Bloster (ブロヴーダ, Burovūda) is a Chimera Ant squadron leader resembling a humanoid lobster. Bloster believes he used to be a former resident of NGL much like Gyro and Welfin. At the end of the Chimera Ant crisis, Bloster decided to stay with a Chimera Ant peon named Shidore (シドレ) in a village, in which an inhabitant of the village named Haruna (ハルナ) recognizes her as Reina (レイナ), Haruna's daughter despite being a Chimera Ant. Bloster is an Emission-type Nen user, his Nen ability allows him to emit powerful blasts from his pincers.

====Koala====

Koala (コアラ, Koara) is a koala-themed Chimera Ant who was a soldier in Meleoron's squad. In his former human life, Koala was a professional hitman, a profession that he continued after being reborn as a Chimera Ant.
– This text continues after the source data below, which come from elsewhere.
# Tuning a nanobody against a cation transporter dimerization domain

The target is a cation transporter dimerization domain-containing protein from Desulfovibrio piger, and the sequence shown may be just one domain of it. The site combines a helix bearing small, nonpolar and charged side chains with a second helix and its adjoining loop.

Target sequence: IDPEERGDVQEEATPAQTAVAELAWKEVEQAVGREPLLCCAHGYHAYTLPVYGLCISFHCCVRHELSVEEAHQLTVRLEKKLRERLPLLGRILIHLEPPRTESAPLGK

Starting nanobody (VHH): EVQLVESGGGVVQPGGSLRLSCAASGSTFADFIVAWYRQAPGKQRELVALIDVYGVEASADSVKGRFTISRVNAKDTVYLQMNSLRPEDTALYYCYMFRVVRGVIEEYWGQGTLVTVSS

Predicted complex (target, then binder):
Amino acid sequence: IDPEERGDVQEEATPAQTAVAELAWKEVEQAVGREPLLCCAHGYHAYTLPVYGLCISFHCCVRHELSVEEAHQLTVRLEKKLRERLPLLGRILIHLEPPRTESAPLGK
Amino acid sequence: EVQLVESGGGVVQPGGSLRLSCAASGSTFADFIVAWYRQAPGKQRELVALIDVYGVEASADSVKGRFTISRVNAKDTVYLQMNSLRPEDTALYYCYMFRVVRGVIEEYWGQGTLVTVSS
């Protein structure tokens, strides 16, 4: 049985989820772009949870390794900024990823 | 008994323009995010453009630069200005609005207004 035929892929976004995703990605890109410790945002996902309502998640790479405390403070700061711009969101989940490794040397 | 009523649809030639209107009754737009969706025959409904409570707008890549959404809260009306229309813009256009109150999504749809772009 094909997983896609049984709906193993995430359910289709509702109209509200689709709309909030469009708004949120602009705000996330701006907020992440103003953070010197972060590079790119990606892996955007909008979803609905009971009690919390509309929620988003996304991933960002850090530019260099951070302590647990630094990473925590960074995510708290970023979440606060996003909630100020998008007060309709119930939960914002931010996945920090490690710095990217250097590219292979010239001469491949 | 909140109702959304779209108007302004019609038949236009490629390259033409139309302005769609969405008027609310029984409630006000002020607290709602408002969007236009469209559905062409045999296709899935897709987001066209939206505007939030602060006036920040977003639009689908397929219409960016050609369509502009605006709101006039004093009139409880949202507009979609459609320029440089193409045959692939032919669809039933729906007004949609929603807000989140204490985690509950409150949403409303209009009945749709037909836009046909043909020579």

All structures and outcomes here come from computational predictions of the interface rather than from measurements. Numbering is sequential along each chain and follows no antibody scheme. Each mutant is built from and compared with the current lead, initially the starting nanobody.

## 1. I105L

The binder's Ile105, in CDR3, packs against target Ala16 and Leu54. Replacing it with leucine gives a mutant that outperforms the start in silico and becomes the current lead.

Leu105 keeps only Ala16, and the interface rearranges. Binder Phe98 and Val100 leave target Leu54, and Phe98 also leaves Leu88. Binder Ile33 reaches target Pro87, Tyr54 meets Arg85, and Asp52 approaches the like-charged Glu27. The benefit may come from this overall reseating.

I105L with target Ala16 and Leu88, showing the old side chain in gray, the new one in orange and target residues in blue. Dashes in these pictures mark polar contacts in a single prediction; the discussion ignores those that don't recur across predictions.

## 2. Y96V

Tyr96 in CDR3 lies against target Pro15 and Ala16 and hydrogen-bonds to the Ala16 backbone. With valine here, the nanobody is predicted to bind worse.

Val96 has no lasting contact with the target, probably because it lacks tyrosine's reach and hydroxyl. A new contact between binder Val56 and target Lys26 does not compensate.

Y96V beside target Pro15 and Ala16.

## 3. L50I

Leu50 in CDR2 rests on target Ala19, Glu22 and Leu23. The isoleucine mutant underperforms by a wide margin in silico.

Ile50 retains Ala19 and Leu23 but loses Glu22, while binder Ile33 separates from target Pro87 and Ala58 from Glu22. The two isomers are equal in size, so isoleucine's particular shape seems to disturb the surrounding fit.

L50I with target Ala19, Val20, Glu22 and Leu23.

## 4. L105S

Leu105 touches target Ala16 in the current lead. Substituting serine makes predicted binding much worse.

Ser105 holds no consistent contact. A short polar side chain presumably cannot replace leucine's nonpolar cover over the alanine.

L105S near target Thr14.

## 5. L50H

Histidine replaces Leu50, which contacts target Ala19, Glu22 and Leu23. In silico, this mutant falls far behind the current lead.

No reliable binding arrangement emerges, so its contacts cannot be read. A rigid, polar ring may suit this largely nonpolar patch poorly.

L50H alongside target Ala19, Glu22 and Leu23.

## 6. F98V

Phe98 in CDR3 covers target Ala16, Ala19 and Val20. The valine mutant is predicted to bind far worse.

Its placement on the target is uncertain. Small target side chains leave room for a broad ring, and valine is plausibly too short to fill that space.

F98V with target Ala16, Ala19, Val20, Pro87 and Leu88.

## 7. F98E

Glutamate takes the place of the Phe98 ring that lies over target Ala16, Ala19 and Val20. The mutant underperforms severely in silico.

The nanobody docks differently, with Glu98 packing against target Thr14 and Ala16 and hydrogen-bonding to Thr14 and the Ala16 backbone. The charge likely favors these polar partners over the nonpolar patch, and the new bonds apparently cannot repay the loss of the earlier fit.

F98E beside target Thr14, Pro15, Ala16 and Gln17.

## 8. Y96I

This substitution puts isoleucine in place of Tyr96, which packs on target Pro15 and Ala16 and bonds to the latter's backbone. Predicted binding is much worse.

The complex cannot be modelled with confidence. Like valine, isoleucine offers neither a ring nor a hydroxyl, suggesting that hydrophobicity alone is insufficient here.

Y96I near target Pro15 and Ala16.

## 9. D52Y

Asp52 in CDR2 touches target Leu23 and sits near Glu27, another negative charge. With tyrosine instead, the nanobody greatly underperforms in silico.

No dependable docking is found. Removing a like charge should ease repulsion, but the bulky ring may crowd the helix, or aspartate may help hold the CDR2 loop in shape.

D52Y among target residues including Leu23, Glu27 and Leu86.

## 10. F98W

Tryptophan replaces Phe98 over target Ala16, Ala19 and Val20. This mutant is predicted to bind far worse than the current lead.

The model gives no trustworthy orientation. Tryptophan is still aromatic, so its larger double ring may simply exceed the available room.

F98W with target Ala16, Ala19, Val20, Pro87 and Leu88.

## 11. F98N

He typically kills his victims by shooting them in the head. In the aftermath of Meruem's death, he comes into contact with Kite, now a Chimera Ant as well. Koala explains how Kite looks exactly like a red-haired girl that he killed out of mercy. Feeling guilt for his actions, Kite demand that he live out the rest of his life with her as penance, which he accepts.

===Beyond Netero===
Beyond Netero (ビヨンド=ネテロ, Biyondo Netero) is Isaac Netero's son who took part in an expedition to the Dark Continents decades earlier, but after it ended in failure, his father forbade him from making another attempt as long as he lived. After Isaac's death, Beyond reveals himself to the public and enlists the support of King Hui Guo Rou of Kakin to assemble another expedition, facing fierce opposition from the world's five most powerful nations (known as the V5) that deem the Dark Continent a forsaken place. However, he makes a deal with the V5 and the Hunter Association, agreeing to continue the expedition under constant vigilance from the Zodiacs, with any discovery belonging to them. For the expedition, Beyond hired a group of Temp Hunters through Pariston, which Ging becomes the second-in-command of in name only.